In describing Section 60(d), the Supreme Court has said:

That provision has been held to be sui generis. It does not contemplate a plenary suit, but a summary proceeding. (Citing In Re Wood, 210 U.S. 246, 251, 253, 28 S.Ct. 621, 52 L.Ed. 1046 (1908)). The class of cases to which it refers is not that of preferences or of fraudulent conveyances. * * * The provision authorizes reexamination of payments or transfers when made by a debtor (1) “in contemplation of the filing of a petition by or against him,” (2) “to an attorney and counselor at law, solicitor in equity, or proctor in admiralty,” 2 and
(3) “for services to be rendered.”
Such payments or transfers are only to “be held valid to the extent of a reasonable amount to be determined by the court, and the excess may be recovered by the trustee for the benefit of the estate.” Conrad, Rubin & Lesser v. Pender, 289 U.S. 472, 53 S.Ct. 703, 77 L.Ed. 1327 (1933).

This Court has never been called upon to decide the issue presented by this case. The Second and the Sixth Circuits, however, have taken the position that Section 60(d) relates only to attorney’s fees for legal services to be rendered while the debtor is in contemplation of bankruptcy and not to legal services to be rendered after the bankruptcy proceed[901]*901ings are commenced, that is to say, after the petition in bankruptcy has been filed. Pratt v. Bothe, 6 Cir., 1904, 130 F. 670; In re Rolnick, 2 Cir., 1923, 294 F. 817; In re Falk, 2 Cir., 1929, 30 F.2d 607; In re David Bell Scarves, 2 Cir., 1932, 61 F.2d 771, aff'd. 289 U.S. 472, 53 S.Ct. 703, 77 L.Ed. 1327 (1933); In re Buchanan, 2 Cir., 1933, 66 F.2d 416. In explaining this position, the Court in In re Buchanan, supra, said:

The words, “for services to be rendered,” in section 60d have in practice been construed as covering all services “to be rendered” in contemplation of the filing of a petition in bankruptcy * * *. 66 F.2d at 419.

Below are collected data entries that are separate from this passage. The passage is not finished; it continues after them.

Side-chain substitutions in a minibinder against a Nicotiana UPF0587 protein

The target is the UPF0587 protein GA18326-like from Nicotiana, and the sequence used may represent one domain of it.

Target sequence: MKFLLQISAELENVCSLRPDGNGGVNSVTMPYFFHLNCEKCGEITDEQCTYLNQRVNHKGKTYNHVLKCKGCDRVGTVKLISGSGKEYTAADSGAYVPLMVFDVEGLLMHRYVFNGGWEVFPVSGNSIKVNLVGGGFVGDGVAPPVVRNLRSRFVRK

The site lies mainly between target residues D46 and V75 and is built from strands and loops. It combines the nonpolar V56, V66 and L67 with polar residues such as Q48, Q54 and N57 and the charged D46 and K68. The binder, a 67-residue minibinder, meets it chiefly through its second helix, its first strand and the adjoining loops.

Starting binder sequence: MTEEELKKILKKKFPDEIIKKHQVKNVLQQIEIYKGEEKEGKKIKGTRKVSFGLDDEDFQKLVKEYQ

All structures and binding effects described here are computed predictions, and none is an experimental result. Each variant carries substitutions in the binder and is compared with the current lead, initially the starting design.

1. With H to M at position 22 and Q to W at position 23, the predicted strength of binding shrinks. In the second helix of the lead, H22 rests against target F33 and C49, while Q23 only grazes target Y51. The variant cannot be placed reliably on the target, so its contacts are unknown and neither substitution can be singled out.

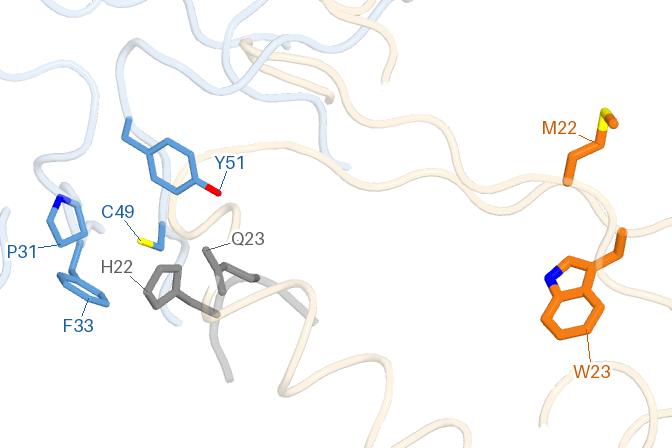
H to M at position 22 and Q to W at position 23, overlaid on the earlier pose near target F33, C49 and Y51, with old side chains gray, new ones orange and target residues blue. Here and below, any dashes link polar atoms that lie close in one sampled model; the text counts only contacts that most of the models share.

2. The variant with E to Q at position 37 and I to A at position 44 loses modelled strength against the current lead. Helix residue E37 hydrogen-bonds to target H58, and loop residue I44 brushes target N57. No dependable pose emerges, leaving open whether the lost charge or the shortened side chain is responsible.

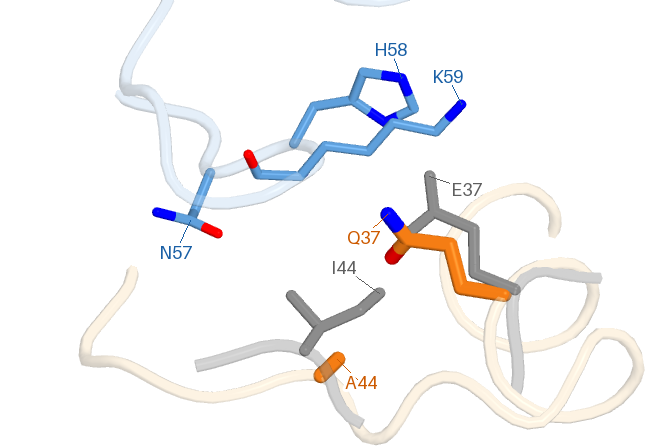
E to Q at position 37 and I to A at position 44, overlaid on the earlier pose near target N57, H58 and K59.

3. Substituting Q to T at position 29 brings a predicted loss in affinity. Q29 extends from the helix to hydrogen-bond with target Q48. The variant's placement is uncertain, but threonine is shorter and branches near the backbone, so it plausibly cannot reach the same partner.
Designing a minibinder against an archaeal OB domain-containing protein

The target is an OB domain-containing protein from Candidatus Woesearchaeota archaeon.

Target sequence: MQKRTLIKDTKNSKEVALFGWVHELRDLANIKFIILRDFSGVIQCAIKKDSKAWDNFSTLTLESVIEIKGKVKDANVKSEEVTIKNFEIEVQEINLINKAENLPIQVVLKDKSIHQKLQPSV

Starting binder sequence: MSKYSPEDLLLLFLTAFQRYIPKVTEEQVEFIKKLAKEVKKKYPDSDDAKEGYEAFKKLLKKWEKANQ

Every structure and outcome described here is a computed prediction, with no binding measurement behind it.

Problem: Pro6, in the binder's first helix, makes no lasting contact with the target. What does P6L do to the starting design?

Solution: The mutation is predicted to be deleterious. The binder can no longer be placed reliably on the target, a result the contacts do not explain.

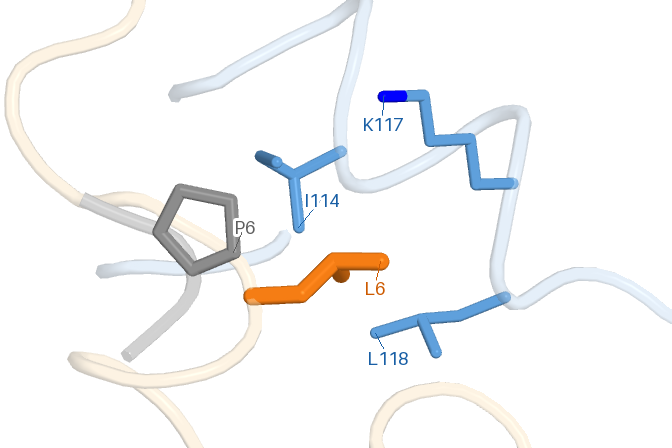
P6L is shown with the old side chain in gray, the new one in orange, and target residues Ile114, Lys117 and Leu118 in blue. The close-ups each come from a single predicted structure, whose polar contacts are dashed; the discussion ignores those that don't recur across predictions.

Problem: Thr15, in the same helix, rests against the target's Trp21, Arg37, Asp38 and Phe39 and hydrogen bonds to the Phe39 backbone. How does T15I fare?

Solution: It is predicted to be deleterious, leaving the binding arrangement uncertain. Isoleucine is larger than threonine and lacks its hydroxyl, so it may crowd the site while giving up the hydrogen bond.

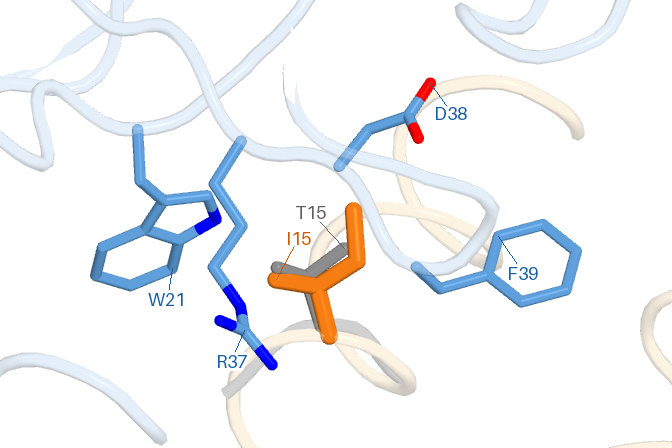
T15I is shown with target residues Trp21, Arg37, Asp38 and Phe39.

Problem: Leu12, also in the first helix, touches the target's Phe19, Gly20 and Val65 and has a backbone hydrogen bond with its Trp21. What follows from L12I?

In affirming In re David Bell Scarves, supra, the Supreme Court apparently did not consider the issue which we decide here, but said in the course of its decision :

Section 60(d) relates to payments and transfers made by the bankrupt prior to bankruptcy from his own property for services to be rendered to him; section 64(b) (3) 3 to an allowance to be made for legal services out of the estate under administration. (Citing In re Rolnick supra). The services within the latter provision are those rendered in aid of the administration of the estate and the carrying out of the provisions of the act. (Citing cases). Conrad, Rubin & Lesser v. Pender, supra, 289 U.S. at 476, 53 S.Ct. 703.

More recently, the Second Circuit position has been followed in the case of In re Autocue Sales & Distributing Corp., S.D.N.Y., 1958, 167 F.Supp. 672, where the district court held that Section 60(d) “applies only to services rendered before the date of bankruptcy”. At 674. See also Haar v. Oseland, 2 Cir., 1959, 265 F.2d 218, 219.

We are persuaded that the position taken by the Second Circuit is correct. We, therefore, hold that Section 60 (d) of the Bankruptcy Act relates only to legal services to be rendered in contemplation of bankruptcy and not to legal services to be rendered after the petition in bankruptcy has been filed.

The judgment of the District Court is affirmed.